I believe middle (and upper-middle and upper) class America has long since passed a child-centered point of diminishing returns. What explains this profound, albeit relatively recent trend? I wonder if the answer lies in large part in the aforementioned sentence, “Parents interviewed about their behavior said it was often too much trouble to ask.” By which I wonder if they mean, “After working all day we’re too exhausted to teach our children how to set the table, how to make their beds, what to do with their dishes after meals, let alone to remind them of those responsibilities, and also how to pay attention to others’ feelings, and how to solve problems themselves.”

Too few parents realize that by investing time and energy on the front-end, through teaching their children how to help around the house, how to interact respectfully with others, and how to peacefully resolve conflicts, they save themselves major frustration and hardship on the back-end.

Plus, by investing lots of teaching time on the front-end, they increase the odds that their children will become thoughtful, appreciative young adults who know the world doesn’t revolve around them.

And when caring, respectful, selfless students outnumber entitled, dismissive, self-centered ones, teaching will become especially rewarding. And everyone will live happily ever after. Amen.

7 thoughts on “When Parents are Too Child-Centered

  1. It has long been obvious to me that there are many issues that parents are being lazy about. In my area of concern we see them feeding their children junk food and fast food instead of taking the time to cook and provide good nutritional value for good health. People have gotten so “me” oriented and wanting instant gratification that we have a couple of generations of people who care only about themselves, even when they bring children into the world.

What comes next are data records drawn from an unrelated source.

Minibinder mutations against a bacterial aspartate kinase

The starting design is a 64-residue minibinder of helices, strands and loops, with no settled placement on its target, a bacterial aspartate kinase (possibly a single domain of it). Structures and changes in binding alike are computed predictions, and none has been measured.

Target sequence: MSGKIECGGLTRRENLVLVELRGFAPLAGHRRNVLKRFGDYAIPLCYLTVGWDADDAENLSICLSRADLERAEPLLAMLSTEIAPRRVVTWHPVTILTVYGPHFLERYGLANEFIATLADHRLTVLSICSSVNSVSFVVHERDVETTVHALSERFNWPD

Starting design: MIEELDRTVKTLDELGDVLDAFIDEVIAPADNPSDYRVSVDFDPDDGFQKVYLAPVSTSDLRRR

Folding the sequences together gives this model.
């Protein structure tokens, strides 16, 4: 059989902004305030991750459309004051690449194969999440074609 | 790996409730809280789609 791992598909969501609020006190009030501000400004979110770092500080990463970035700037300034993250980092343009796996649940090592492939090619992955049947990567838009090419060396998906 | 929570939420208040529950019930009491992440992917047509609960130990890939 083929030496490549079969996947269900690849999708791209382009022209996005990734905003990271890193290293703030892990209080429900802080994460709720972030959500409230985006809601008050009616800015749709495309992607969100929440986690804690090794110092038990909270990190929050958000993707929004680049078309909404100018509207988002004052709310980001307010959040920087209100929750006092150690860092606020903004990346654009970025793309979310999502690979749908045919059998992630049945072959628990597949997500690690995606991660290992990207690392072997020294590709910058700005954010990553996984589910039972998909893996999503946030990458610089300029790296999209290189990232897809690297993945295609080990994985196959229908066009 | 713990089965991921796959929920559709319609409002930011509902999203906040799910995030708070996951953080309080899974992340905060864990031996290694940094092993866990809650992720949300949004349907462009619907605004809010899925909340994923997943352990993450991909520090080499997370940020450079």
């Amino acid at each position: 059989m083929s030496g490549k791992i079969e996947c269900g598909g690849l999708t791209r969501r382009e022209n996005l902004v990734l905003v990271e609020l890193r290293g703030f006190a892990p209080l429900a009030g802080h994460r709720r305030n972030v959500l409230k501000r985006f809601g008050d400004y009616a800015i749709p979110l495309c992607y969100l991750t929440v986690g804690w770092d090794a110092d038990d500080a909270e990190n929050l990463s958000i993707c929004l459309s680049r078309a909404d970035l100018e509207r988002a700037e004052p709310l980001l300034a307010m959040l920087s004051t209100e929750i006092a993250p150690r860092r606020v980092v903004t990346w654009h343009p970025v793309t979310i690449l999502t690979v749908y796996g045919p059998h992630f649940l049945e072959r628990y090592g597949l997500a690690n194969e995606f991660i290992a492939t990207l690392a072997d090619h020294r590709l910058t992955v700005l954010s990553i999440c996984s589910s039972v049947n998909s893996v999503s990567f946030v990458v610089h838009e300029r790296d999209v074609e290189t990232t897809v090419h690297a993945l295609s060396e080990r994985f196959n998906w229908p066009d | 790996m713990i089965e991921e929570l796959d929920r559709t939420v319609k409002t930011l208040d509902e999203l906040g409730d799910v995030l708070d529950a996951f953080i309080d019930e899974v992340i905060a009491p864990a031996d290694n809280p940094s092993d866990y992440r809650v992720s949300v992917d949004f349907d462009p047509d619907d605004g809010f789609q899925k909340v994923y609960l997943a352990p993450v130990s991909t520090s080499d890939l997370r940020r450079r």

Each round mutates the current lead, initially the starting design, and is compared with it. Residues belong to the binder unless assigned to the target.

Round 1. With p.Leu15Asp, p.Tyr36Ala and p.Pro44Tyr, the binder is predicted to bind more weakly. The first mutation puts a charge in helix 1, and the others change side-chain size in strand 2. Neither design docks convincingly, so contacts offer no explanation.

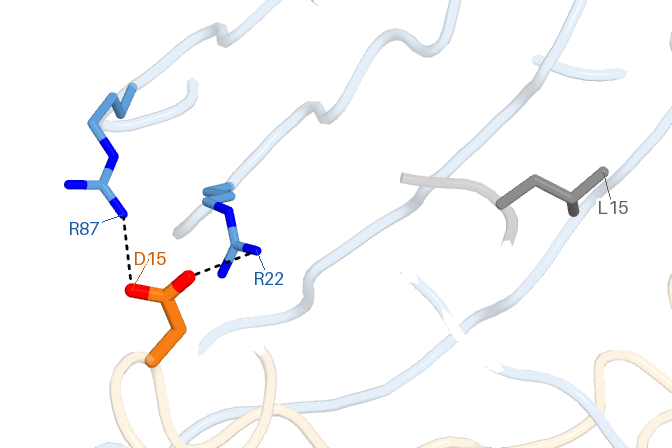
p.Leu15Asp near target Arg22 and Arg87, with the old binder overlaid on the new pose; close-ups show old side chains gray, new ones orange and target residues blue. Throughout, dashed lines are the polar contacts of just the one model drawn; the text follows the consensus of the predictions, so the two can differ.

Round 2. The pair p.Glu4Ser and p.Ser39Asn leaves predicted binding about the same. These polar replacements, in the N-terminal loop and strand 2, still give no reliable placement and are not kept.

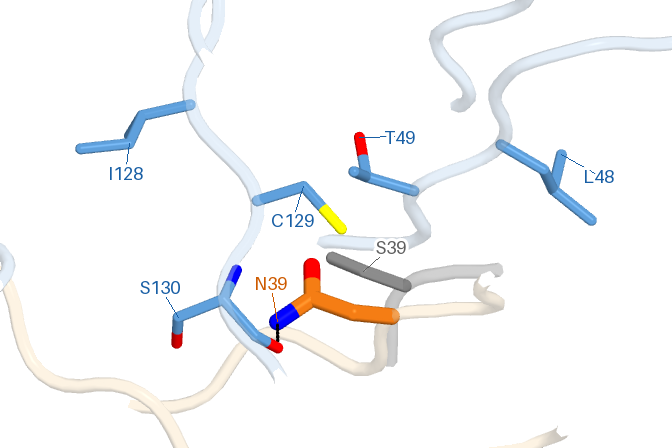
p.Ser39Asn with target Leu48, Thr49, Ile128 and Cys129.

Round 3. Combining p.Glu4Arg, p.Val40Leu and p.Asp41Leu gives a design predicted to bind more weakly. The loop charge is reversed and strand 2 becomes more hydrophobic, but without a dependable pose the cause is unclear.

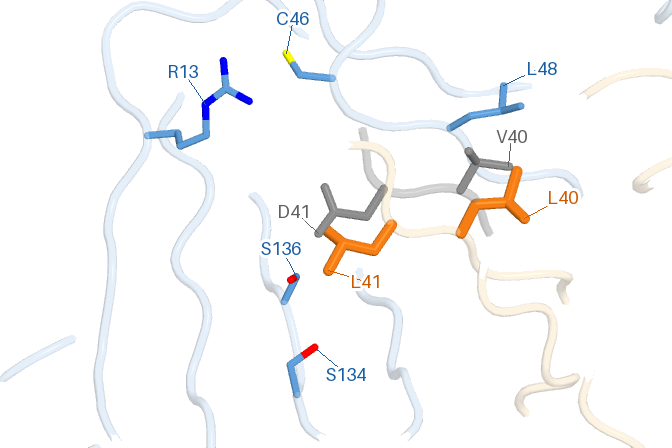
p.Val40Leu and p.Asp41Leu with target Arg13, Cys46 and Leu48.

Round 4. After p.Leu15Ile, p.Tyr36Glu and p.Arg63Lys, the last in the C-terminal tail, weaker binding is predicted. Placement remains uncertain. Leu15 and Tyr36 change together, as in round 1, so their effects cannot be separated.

    • Thanks for commenting. I know other people who also think selfishness is on the rise, but I question whether there was ever a Golden Age of selflessness. I think the pace of life has quickened as marketing of goods and consumerist culture has intensified. People are striving to keep up with their neighbors which often means overextending themselves financially. That results in long/exhausting work weeks.

      • Well, it starts as kids….parents plunk their kids in front of the tv and all the ads get their attention. They holler they want it and the parents get it….so the kids are taught to be massive consumers. It has to be reversed at home.

    • I disagree that after a tireding work day parenst should play masterchefs for their kids. Parents are humans too. instead the bloody children should cook for their parents.

      • hahaah.I just read your response…have not been posting to WVFarm2u for much of the year as I moved from West Virginia. My response….did those lazy parents teach the children to cook? Did they teach them to select and prepare healthy food choices? Are they parenting or merely procreating because of the joy of sex?